Berdasarkan hasil audit Badan Pengawas Keuangan dan Pembangunan (BPKP), defisit BPJS Kesehatan mencapai Rp 19,41 triliun. Lalu, pemerintah menyuntikkan bantuan keuangan senilai Rp 10,29 triliun sehingga posisi gagal bayar menyusut menjadi Rp 9,1 triliun.
"Belum (opsi kenaikan iuran), makanya kita akan bahas lagi. Setelah ini Presiden minta bahas lagi rapat tingkat menteri," kata Direktur Utama BPJS Kesehatan Fahmi Idris di Istana Kepresidenan, Senin, 29 Juli 2019.
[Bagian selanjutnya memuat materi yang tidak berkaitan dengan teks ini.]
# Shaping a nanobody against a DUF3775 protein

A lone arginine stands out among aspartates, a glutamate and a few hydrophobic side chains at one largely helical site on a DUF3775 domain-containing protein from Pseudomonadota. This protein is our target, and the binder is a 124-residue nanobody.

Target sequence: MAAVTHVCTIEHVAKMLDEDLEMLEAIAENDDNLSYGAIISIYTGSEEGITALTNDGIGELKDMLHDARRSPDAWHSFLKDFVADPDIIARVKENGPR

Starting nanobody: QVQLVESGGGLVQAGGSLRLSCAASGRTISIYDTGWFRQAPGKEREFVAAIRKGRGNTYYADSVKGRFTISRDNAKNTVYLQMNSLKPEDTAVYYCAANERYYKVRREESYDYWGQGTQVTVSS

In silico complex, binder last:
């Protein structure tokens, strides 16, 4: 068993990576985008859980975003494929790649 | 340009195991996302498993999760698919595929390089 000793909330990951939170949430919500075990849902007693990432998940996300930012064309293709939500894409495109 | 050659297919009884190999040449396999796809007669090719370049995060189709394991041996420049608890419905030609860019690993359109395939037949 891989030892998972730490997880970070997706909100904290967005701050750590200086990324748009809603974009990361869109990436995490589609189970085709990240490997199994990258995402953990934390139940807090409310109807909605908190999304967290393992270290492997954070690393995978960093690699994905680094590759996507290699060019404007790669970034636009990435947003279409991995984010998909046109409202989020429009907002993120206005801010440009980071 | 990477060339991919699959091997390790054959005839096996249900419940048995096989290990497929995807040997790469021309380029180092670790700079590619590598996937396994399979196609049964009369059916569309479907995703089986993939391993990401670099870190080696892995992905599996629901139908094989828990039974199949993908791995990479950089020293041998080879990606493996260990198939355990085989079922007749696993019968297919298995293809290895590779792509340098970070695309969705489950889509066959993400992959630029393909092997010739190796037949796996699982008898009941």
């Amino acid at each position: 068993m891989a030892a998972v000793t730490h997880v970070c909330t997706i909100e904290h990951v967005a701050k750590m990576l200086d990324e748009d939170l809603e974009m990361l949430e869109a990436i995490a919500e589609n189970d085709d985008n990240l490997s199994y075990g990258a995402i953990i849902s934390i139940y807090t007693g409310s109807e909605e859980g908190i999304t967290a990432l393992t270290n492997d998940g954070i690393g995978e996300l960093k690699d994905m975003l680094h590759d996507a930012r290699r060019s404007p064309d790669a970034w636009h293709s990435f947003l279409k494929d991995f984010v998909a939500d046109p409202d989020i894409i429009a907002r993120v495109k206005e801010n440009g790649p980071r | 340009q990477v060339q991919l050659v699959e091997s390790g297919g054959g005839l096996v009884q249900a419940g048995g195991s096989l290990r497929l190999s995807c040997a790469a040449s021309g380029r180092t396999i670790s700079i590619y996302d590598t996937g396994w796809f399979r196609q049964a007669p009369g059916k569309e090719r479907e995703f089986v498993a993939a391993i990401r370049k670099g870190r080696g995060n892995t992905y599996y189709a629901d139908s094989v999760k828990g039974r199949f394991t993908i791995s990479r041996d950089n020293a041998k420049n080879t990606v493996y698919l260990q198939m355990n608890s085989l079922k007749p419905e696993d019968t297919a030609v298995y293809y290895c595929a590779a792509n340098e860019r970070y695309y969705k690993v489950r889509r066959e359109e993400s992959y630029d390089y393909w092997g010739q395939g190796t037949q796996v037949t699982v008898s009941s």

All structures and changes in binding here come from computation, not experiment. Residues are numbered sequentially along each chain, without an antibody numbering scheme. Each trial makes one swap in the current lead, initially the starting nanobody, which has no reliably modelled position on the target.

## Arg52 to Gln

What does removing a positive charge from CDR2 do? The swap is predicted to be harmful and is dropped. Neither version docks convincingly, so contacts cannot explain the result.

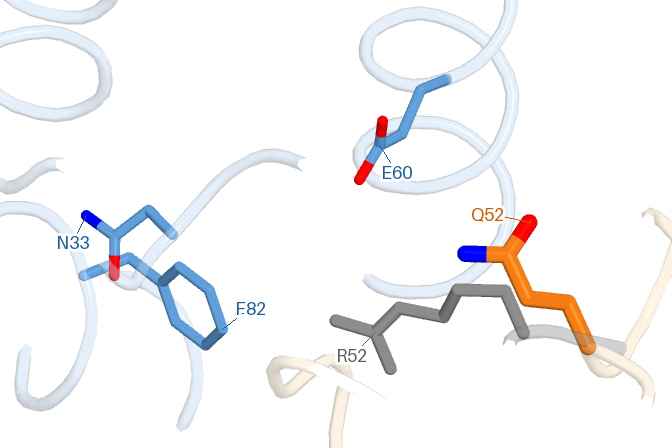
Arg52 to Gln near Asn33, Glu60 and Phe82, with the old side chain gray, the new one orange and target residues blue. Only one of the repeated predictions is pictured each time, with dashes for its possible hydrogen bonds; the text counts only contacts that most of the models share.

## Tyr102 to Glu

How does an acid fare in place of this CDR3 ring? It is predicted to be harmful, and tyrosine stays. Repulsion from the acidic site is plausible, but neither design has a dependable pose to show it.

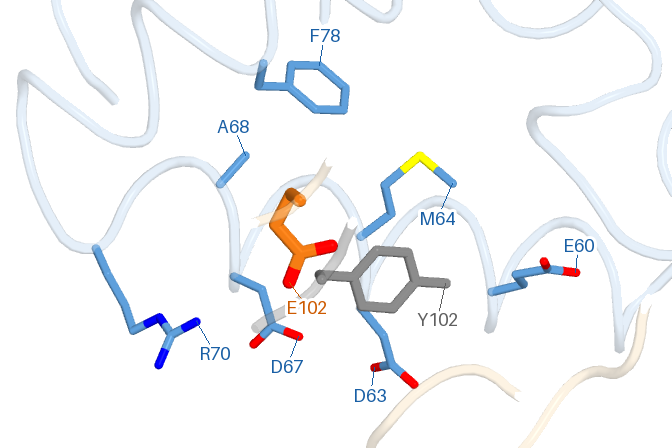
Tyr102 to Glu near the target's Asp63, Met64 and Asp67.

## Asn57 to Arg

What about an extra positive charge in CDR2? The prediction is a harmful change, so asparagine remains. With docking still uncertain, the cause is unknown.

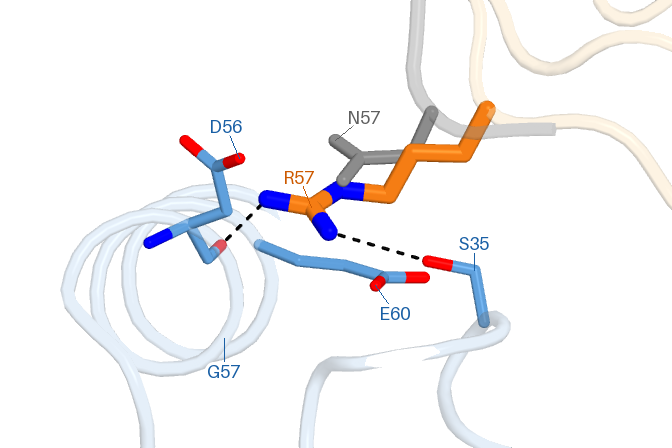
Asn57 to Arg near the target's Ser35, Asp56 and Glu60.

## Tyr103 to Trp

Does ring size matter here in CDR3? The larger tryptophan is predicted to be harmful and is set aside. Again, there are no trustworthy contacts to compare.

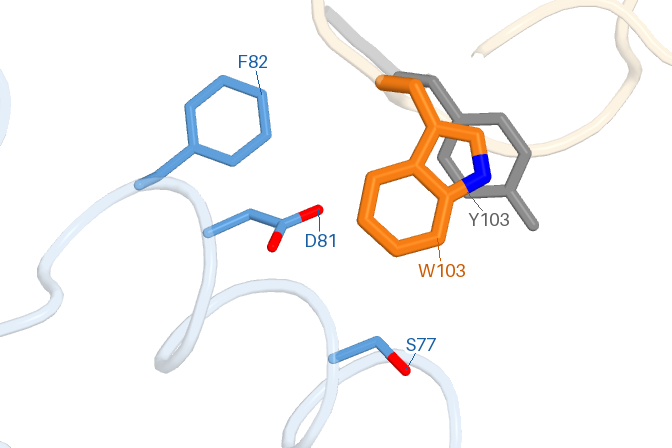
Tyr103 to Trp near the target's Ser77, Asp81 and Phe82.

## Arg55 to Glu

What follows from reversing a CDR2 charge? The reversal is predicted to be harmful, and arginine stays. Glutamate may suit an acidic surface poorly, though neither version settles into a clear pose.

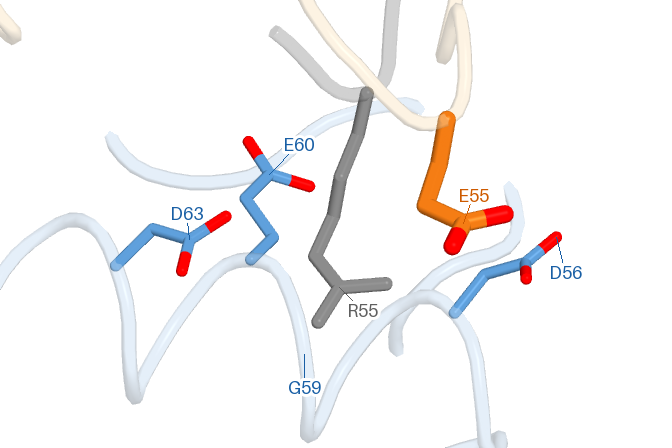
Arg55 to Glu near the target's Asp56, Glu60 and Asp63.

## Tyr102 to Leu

Fahmi menyebutkan, rapat internal bersama sejumlah menteri terkait dan Presiden Joko Widodo atau Jokowi tersebut hanya membicarakan mengenai jaminan pemerintah yang akan tetap menjalankan pelayanan kesehatan di tengah kondisi gagal bayar BPJS Kesehatan.
Pada rapat itu, Fahmi mengemukakan prioritas akan diarahkan kepada pemberian pelayanan kesehatan kepada masyarakat dan implementasi supply chain financing (SCF) oleh rumah sakit.
Dari sisi pelayanan, Fahmi menyebutkan, akan dicarikan jalan keluarnya seperti apa. "Intinya ini diselesaikan, sementara itu kita punya mekanisme di supply chain financing, yang rumah sakit akan menjaga cash flow-nya."
Melalui mekanisme ini, rumah sakit bisa akan mengajukan tagihan klaim dan BPJS Kesehatan akan melakukan verifikasi untuk memberikan persetujuan pembayaran. Setelah BPJS Kesehatan menerima tagihan dan memberikan persetujuan atas tagihan itu, bank dapat mencairkan pinjaman kepada fasilitas kesehatan yang telah memenuhi syarat pengajuan klaim.